Certains aspects de l’astrologie qu’elle décrit me font toutefois penser à la religion. « Chaque religion enseigne que nous devons assumer la responsabilité de nos actes et que nous devons vivre avec éthique. Les astrologues enseignent la même vérité », dit Miller. « Vous ne pouvez pas accuser un aspect planétaire de vos erreurs ou de votre mauvais comportement. Nous avons le libre arbitre et la nécessité d’assumer l’entière responsabilité de nos actions. »

Mais elle explique qu’au fond, l’astrologie est plus grande que la religion et qu’il est écrit dans les étoiles si nous sommes destinés à être un croyant ou non. « Vous pouvez voir votre foi (ou son absence) dans une carte du ciel de naissance. L’astrologie a toujours été une question d’individualisation et de découverte de soi. »

Et comment je me situe au milieu de tout ça ?

Et bien, étant une yogi hippie complètement endoctrinée par l’école « Wu » (pseudo-science New Age) de la côte ouest, je suis une croyante.

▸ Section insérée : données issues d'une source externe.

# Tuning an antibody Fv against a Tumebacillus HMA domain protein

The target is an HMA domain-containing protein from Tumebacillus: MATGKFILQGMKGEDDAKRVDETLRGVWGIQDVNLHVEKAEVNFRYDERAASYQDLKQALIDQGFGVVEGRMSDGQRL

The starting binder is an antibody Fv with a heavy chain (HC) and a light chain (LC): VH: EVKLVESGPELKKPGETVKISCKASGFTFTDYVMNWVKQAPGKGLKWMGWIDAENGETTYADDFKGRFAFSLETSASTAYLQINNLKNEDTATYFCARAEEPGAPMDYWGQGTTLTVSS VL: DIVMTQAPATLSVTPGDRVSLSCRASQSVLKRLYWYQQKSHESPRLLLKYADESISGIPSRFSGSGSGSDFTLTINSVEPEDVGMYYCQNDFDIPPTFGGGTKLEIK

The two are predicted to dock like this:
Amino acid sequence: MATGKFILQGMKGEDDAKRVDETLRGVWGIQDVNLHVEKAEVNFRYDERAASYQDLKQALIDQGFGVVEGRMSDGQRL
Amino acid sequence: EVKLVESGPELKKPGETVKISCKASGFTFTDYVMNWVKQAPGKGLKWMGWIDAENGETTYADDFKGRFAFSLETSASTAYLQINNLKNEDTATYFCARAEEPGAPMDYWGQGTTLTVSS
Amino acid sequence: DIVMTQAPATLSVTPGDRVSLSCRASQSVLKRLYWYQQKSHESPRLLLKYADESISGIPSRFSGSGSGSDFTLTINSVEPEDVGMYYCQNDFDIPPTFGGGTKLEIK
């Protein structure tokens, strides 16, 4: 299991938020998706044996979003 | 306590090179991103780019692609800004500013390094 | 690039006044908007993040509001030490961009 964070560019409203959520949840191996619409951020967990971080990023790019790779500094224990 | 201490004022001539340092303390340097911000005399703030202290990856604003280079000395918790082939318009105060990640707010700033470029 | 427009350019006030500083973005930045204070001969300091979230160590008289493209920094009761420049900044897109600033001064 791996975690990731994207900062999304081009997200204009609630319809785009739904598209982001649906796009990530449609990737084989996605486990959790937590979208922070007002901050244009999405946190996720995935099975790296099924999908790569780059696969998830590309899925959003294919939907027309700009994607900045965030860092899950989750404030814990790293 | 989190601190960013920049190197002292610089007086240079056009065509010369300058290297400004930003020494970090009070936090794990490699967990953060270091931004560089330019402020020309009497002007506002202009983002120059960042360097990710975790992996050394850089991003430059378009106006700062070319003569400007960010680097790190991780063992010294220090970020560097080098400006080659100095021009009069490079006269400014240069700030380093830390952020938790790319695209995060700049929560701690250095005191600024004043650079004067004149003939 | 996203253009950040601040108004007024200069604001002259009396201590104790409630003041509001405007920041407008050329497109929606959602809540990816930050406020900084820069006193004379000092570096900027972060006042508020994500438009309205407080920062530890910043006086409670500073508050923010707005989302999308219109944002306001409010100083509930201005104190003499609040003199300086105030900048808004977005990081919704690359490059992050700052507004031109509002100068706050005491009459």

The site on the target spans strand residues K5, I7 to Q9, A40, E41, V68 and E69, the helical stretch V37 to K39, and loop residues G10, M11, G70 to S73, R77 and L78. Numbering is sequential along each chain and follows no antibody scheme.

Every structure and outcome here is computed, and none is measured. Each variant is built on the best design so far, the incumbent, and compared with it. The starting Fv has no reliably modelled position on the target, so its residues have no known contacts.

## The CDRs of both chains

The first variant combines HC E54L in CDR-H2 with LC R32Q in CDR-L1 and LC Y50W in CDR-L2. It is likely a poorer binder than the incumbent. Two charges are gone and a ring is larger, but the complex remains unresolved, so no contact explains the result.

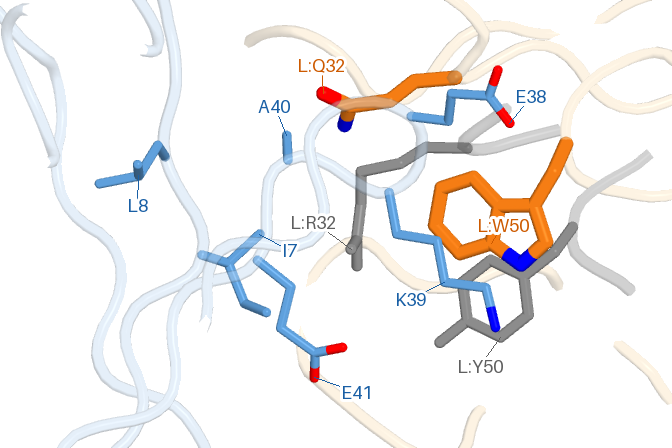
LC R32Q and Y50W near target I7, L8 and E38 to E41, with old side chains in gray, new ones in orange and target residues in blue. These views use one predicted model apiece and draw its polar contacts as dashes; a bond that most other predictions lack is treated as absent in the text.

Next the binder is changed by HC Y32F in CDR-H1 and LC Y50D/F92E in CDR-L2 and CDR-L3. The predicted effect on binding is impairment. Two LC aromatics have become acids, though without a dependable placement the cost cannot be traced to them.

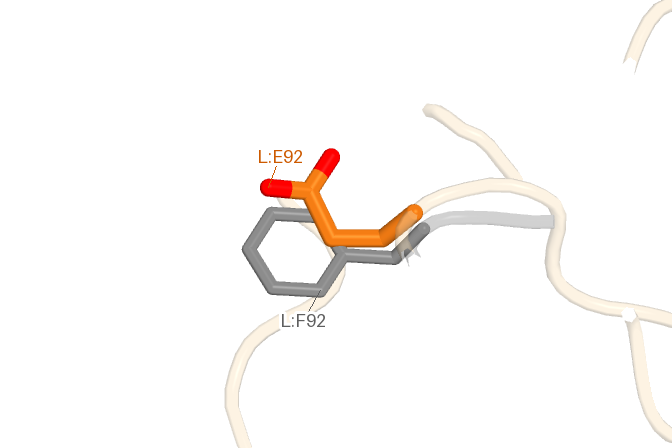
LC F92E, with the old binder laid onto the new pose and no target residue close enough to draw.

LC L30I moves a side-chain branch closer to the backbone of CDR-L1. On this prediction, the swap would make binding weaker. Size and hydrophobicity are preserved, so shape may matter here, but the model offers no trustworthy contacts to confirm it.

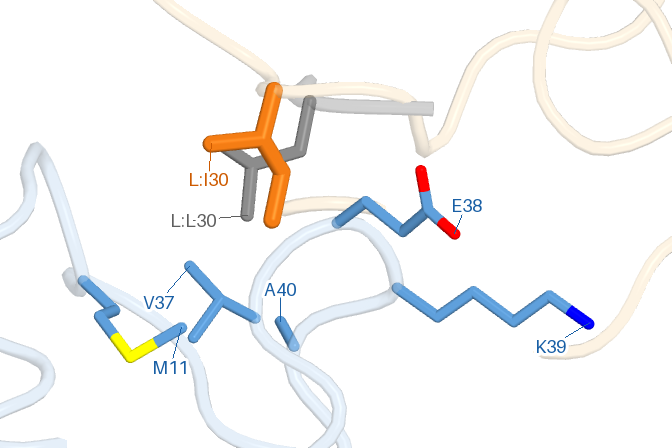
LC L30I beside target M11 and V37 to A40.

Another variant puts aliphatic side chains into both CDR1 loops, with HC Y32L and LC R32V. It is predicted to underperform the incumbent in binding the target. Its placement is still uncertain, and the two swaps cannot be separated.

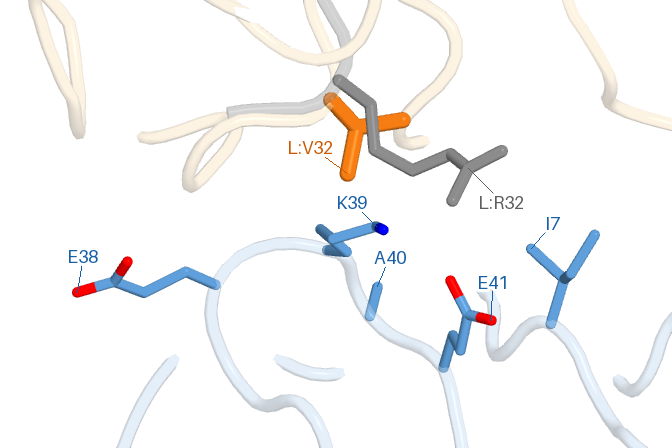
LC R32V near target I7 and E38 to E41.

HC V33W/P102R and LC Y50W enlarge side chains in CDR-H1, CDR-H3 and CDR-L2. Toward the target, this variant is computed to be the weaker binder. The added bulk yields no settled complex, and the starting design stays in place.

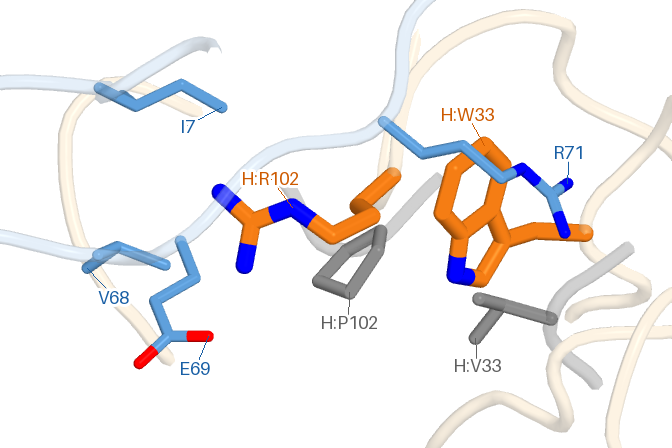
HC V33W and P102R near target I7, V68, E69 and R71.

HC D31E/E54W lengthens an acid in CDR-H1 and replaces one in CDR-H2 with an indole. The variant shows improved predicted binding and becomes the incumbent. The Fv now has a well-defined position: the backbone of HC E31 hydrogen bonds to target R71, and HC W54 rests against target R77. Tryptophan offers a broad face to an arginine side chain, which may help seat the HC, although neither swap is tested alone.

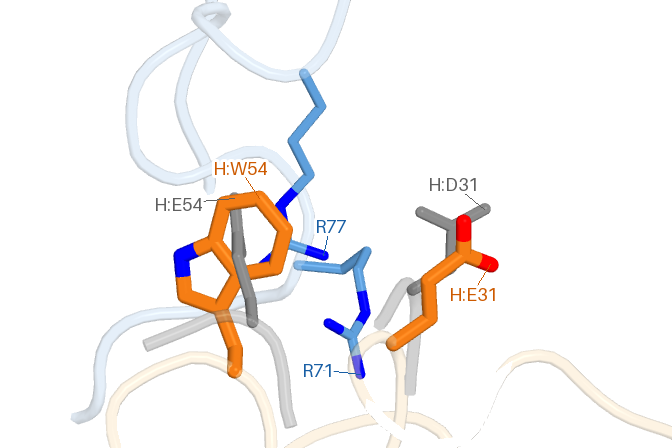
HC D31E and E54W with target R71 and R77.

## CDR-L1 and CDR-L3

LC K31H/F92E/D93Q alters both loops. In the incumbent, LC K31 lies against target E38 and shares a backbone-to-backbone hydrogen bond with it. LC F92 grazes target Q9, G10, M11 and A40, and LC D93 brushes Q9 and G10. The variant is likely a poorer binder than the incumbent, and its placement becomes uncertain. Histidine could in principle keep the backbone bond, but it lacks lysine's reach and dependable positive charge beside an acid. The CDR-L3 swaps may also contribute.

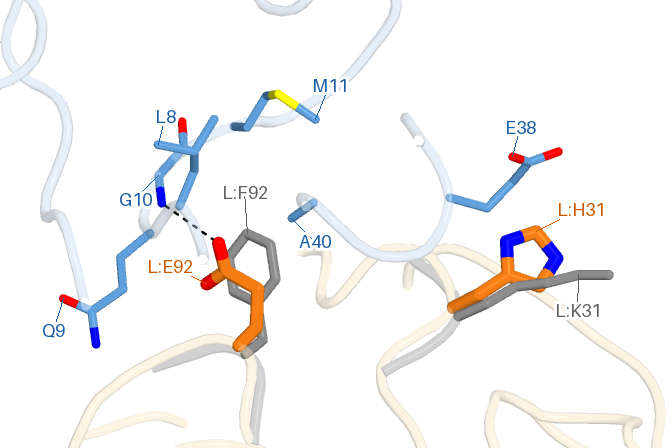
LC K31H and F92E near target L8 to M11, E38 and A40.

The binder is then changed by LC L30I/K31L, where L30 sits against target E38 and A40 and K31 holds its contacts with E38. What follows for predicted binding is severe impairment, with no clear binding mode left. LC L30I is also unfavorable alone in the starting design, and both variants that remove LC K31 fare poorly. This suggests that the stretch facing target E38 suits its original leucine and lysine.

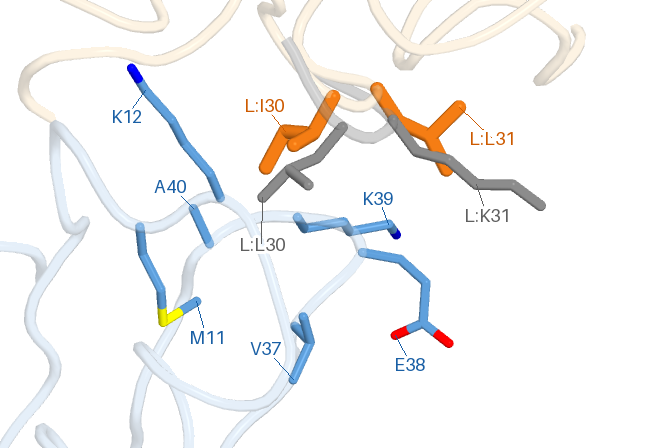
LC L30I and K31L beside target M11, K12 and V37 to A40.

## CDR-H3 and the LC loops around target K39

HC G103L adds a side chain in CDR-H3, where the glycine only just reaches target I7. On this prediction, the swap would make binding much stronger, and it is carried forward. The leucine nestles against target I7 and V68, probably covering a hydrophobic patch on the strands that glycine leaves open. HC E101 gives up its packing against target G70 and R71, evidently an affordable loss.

Et j’ai toujours été croyante. Peut-être que c’est parce que je suis Scorpion, je ne sais pas. Il me semble arrogant de supposer que la position des planètes dans le cosmos à ma naissance (un système si grand et si vaste que mon pitoyable cerveau ne peut même pas se le représenter) n’affecte en rien ma petite personne humaine.

En élève Wu accomplie, je choisis de céder face au mystère de la vie. Si vous ne pouvez pas me prouver que c’est sans aucun doute faux, je préfère croire que c’est vrai. C’est aussi comme ça que je vois les choses à propos de la réincarnation, des fantômes, des extraterrestres, des pouvoirs psychiques et d’autres sciences marginales. C’est plus intéressant de croire que c’est réel que de penser que ce n’est pas le cas. Qu’est-ce que vous voulez que je vous dise ? Je travaille dans le domaine de l’écriture et ces questions constituent la base d’histoires fascinantes.

Ce que j’aime dans l’astrologie, c’est que ce n’est pas une science et que ce n’est pas non plus une religion (même si les gens la traitent comme telle). Elle existe dans la zone grise où la condition humaine se heurte au mystère de la raison pour laquelle nous sommes ici .

Trouver un équilibre entre la terreur d’être humain et le miracle d’être humain est la raison pour laquelle les gens se tournent vers le ciel depuis des milliers d’années. Il est logique que nous fassions confiance à quelque chose d’aussi parfait que le cosmos pour expliquer le chaos tragique de la vie. Et qu’en ce qui concerne les mystères du cœur humain, nous nous tournions alors vers les étoiles.